**AIM OF THE TASK**
Only the lines from the one containing "R58P near target" through the final line below belong in the output, copied exactly and without pictures.

[Data records]
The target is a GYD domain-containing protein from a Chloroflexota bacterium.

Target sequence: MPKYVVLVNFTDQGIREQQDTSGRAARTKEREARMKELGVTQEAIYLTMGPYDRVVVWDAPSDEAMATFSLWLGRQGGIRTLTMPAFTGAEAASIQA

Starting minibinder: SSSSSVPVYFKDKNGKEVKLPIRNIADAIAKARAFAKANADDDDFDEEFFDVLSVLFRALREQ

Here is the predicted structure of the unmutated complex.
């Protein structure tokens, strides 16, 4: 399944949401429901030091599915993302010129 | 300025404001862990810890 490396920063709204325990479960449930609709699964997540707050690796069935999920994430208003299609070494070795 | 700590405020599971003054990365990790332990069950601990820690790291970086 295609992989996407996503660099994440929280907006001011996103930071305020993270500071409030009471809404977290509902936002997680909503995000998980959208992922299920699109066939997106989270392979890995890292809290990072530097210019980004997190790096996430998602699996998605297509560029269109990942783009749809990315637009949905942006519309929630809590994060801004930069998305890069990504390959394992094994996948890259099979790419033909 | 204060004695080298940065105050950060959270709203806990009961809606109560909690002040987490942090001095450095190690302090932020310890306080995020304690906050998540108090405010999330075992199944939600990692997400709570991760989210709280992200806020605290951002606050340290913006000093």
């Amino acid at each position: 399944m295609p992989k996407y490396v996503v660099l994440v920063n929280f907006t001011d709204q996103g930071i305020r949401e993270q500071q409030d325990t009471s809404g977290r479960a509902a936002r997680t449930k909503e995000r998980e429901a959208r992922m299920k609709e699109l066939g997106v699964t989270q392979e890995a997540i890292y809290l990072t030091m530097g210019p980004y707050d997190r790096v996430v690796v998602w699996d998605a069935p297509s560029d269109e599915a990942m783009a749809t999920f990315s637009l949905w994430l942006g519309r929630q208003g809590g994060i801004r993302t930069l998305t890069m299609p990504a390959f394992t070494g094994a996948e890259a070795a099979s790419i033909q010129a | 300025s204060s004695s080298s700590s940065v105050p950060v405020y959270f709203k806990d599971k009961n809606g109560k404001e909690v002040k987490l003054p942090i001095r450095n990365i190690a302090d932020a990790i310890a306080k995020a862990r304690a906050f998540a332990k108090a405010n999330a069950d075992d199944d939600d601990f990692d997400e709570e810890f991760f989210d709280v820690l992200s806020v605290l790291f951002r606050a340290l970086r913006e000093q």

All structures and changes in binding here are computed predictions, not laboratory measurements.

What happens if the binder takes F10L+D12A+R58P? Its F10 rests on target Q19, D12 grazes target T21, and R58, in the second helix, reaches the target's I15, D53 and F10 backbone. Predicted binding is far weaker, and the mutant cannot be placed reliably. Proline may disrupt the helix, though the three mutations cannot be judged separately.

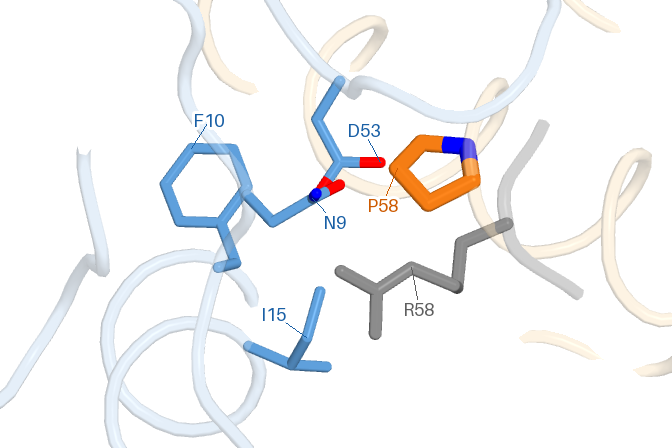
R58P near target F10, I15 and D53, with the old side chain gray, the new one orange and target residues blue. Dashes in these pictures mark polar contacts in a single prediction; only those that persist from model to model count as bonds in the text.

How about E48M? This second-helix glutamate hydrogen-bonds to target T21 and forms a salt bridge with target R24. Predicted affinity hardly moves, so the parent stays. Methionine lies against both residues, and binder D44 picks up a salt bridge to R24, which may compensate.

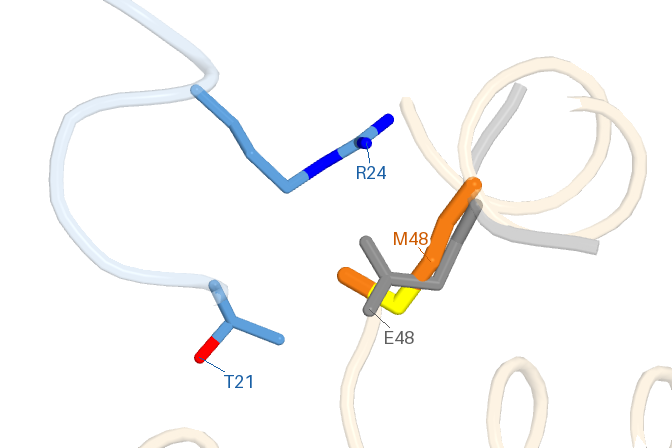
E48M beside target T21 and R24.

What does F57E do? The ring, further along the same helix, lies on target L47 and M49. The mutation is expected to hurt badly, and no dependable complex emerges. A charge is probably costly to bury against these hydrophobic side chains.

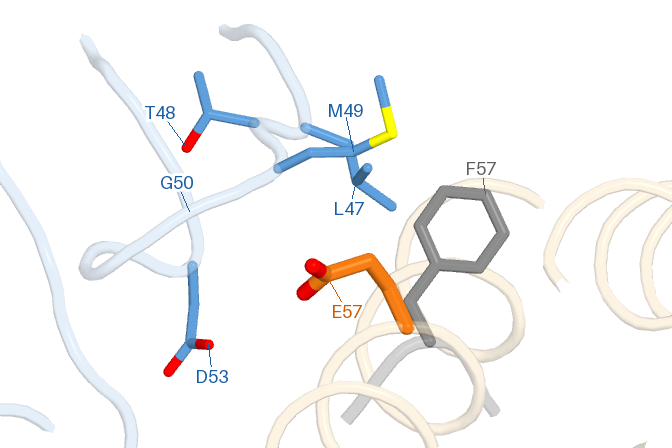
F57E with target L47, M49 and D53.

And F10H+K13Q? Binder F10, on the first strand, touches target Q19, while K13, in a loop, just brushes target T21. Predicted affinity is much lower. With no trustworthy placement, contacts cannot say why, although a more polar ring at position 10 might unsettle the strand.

**ANSWER TO THIS PROBLEM**
R58P near target F10, I15 and D53, with the old side chain gray, the new one orange and target residues blue. Dashes in these pictures mark polar contacts in a single prediction; only those that persist from model to model count as bonds in the text.

How about E48M? This second-helix glutamate hydrogen-bonds to target T21 and forms a salt bridge with target R24. Predicted affinity hardly moves, so the parent stays. Methionine lies against both residues, and binder D44 picks up a salt bridge to R24, which may compensate.

E48M beside target T21 and R24.

What does F57E do? The ring, further along the same helix, lies on target L47 and M49. The mutation is expected to hurt badly, and no dependable complex emerges. A charge is probably costly to bury against these hydrophobic side chains.

F57E with target L47, M49 and D53.

And F10H+K13Q? Binder F10, on the first strand, touches target Q19, while K13, in a loop, just brushes target T21. Predicted affinity is much lower. With no trustworthy placement, contacts cannot say why, although a more polar ring at position 10 might unsettle the strand.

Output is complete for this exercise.